Originally, my plan was to trek to Lungarno 23 for a Chianina burger, the Nerbone food stall for a panino con lampredotto (cow intestine sandwich), ‘ino for a custom-made panini sandwich, and Banki for a bowl of Japanese ramen. Alas, all of these were closed for the holidays. On the bright side, Trattoria Nella was still keeping regular hours in August, and churning out excellent trippa alla fiorentina (Florentine-style tripe) stewed with tomato and basil. I highly recommend watching proprietor Sergio work the room as he speaks an animated mix of Italian, English, French and German.
The Mercato Centrale food market still runs every day in August (except Sundays), but with a third of the usual stalls closed, it is sort of a ghost of its usual self. If you have never seen a metropolitan Italian food market, it is definitely work checking out, but overall, I was much more impressed by the breadth and hubbub of Torino’s food market. Oh dear, am I becoming jaded?
Clockwise: detail on cantorie (choir lofts); this panel on the Gates of Paradise doors at the Baptistery tells the tale of Joshua, you can see the walls of Jericho come tumbling down at the top; a disheveled Mary Magdalene sculpture by Donatello in wood; overhead view of the atrium at the Museo dell’Opera del Duomo (Museum of Cathedral Works)
Speaking of precious stones, Florence has quite a lot of marble chunks floating about the city, and that is what draws the majority of tourists to town. Much of it was commissioned by members of the Medici dynasty, whose indelible legacies are still felt around the city. Unless you reserve a ticket ahead of time, count on waiting in line for 2-3 hours for the most popular museums (the Accademia, the Uffizi Gallery) at the height of tourist season. Pro tip: on a Sunday morning, I got to the Uffizi at 7:30 am, and there was only one other hapless guy in line who had been there since 6 am. Since the museum opens at 8:15 am, you can minimize the time you spend waiting in line by showing up at 7:45 am or so. It’s also nice to have the museum mostly to yourself as you stare at Botticelli’s Birth of Venus. Slightly less well-known but no less impressive, I highly recommend touring the Cappelle Medicee, or Medici chapel. The Chapel of the Princes is of Brobdingnagian dimensions, a mindblowingly spectacular room constructed with hunks of Roman-era marble hauled into the city by Turkish slaves.

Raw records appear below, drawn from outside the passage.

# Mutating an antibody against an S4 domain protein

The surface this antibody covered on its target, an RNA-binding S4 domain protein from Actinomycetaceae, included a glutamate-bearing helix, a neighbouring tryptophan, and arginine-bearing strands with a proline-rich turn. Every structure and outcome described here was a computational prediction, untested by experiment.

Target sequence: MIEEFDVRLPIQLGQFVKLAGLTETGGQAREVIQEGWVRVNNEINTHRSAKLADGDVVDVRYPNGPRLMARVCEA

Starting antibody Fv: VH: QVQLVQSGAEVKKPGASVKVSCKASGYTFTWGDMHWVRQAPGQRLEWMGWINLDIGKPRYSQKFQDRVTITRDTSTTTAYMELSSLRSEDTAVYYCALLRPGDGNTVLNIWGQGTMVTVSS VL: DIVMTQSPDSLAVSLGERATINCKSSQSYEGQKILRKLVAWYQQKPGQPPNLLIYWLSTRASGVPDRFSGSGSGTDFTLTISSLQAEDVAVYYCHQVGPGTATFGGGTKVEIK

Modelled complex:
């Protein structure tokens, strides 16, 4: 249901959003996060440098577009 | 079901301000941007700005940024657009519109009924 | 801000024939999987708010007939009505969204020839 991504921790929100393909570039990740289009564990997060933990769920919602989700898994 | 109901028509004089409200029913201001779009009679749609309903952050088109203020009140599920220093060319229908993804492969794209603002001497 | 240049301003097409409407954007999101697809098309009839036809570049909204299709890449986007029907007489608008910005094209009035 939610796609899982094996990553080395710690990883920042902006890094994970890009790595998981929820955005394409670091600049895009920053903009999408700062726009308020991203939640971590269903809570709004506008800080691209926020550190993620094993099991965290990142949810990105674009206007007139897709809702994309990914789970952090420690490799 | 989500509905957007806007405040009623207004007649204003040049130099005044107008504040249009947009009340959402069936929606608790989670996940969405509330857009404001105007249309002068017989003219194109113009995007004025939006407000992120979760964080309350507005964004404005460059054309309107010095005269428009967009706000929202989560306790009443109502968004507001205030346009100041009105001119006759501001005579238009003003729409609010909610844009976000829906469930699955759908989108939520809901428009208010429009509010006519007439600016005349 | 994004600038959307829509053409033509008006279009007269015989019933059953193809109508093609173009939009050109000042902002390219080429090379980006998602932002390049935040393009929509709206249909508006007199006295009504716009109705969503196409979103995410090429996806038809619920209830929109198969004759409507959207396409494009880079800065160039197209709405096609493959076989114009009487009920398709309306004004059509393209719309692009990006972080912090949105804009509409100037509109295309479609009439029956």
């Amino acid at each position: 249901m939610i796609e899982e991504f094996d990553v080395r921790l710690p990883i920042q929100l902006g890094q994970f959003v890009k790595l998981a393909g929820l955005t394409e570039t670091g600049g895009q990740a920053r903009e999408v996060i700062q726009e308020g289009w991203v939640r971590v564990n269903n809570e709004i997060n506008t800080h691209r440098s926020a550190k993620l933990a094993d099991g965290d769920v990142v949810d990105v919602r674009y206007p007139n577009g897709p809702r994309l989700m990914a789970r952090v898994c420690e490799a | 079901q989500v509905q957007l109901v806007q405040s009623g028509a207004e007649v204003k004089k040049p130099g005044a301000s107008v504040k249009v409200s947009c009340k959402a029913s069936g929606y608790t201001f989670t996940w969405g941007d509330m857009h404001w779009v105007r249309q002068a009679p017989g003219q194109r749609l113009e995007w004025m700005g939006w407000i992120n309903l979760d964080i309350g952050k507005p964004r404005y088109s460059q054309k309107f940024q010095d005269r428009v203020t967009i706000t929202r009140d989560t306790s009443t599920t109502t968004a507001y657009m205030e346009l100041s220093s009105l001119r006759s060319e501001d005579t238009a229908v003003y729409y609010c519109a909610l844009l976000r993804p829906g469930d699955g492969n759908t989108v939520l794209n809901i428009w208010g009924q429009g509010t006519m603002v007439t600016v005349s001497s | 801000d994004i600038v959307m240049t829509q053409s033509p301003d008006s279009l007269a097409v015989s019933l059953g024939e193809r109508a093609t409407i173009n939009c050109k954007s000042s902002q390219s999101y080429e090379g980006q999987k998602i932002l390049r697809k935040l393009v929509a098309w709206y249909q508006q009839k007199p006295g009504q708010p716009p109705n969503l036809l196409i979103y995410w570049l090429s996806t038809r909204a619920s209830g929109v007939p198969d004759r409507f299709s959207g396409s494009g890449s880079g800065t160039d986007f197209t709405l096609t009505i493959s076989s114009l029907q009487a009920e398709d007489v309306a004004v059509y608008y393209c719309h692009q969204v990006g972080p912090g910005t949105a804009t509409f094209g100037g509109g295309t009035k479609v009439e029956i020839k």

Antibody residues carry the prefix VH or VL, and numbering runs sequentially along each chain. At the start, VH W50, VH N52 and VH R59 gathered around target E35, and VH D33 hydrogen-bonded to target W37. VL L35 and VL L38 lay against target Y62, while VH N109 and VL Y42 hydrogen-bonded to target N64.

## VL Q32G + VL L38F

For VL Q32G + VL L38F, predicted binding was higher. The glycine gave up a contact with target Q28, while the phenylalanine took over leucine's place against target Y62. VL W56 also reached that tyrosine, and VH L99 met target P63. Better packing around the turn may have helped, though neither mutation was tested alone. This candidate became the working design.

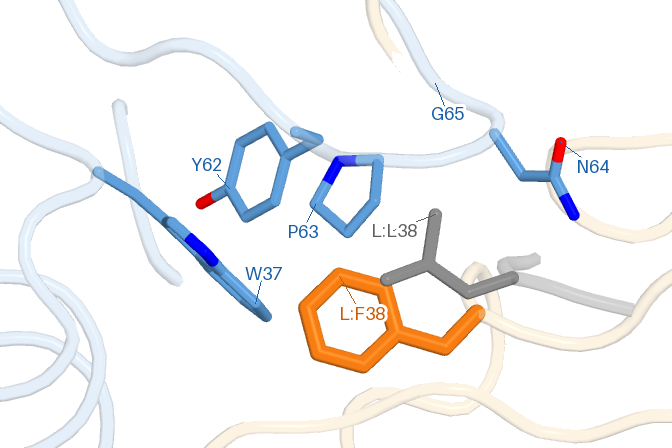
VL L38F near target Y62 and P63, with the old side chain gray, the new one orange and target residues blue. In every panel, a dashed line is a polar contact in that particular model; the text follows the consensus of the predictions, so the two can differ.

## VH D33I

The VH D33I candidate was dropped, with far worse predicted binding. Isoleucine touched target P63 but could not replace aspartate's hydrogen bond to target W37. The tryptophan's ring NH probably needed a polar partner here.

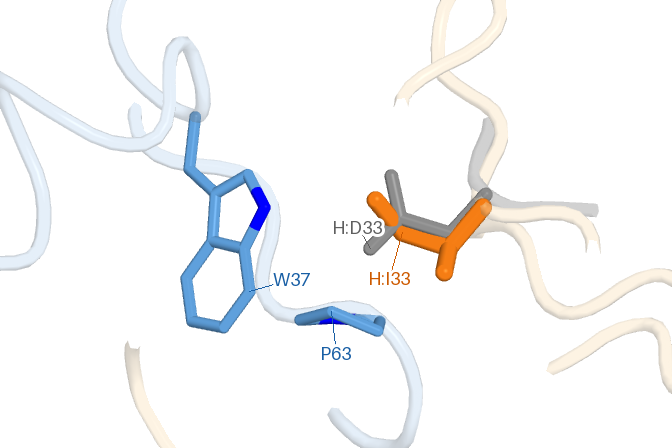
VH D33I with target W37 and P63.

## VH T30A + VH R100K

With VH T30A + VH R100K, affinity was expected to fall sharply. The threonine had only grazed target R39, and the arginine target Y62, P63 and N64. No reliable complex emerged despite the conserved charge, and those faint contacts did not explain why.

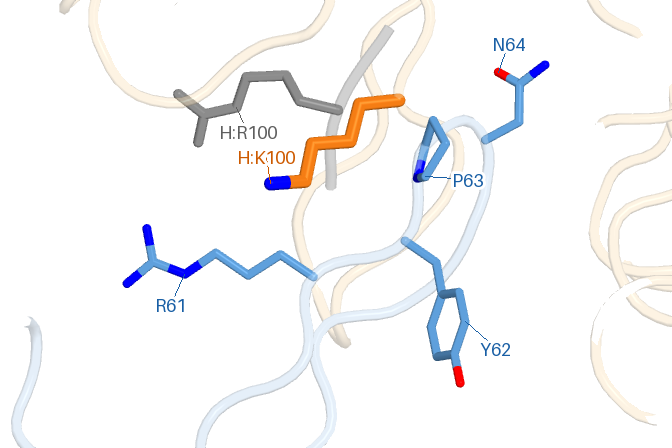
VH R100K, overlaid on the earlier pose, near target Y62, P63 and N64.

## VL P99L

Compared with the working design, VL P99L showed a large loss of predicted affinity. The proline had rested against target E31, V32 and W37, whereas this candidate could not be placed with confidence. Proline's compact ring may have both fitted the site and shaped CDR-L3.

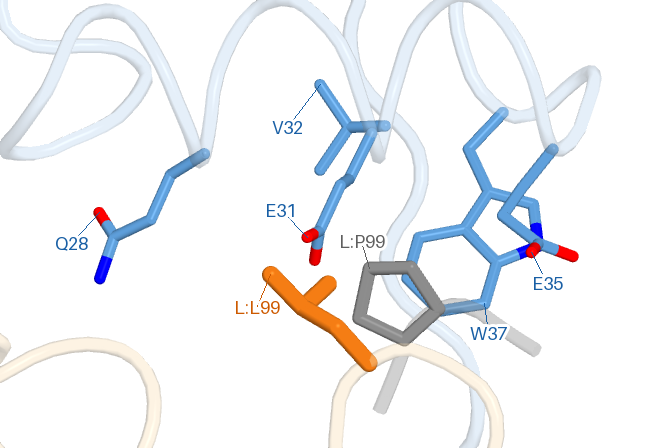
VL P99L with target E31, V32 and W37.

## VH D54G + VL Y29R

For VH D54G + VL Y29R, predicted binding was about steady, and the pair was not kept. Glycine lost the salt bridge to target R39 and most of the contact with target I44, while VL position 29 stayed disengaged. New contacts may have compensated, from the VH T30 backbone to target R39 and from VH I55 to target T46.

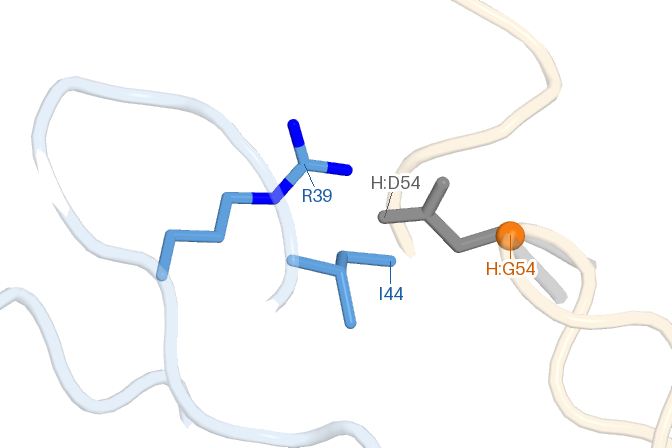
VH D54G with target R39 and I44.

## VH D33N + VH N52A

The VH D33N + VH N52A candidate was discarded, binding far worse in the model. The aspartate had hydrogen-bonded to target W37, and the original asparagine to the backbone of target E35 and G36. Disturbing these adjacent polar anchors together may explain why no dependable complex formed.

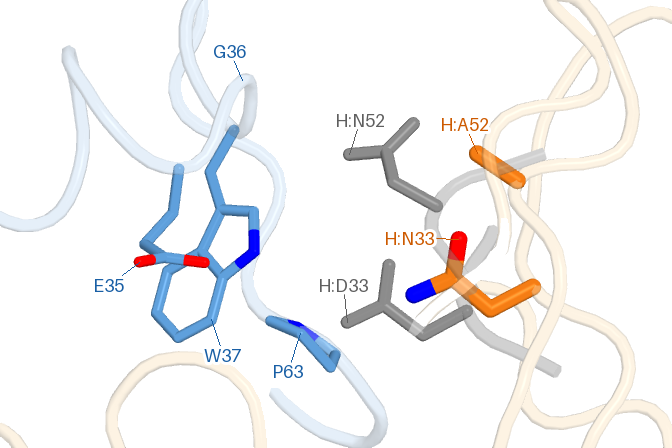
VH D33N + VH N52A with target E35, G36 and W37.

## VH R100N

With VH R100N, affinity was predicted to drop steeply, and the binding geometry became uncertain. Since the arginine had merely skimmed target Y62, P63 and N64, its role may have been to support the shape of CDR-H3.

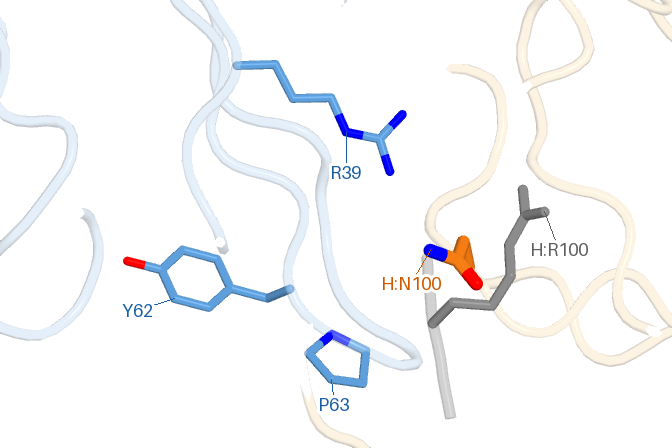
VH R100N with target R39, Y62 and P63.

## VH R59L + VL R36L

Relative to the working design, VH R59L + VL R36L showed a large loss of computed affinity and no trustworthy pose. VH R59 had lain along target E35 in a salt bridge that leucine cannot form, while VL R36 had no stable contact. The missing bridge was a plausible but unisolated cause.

If you are not quite so keen to stare at dead dudes with halos, and you think of Teenage Mutant Ninja Turtles when you hear ‘Michelangelo,’ the good news is that Florence is filled with free artwork and Renaissance-era buildings that can be viewed as you stroll around town. Don’t miss the sculptures and fountain in the Piazza della Signoria, Ponte Vecchio (the city’s only surviving bridge post-WW2), and of course, the formidable Florence Baptistery, Duomo and adjacent, Giotto’s Tower.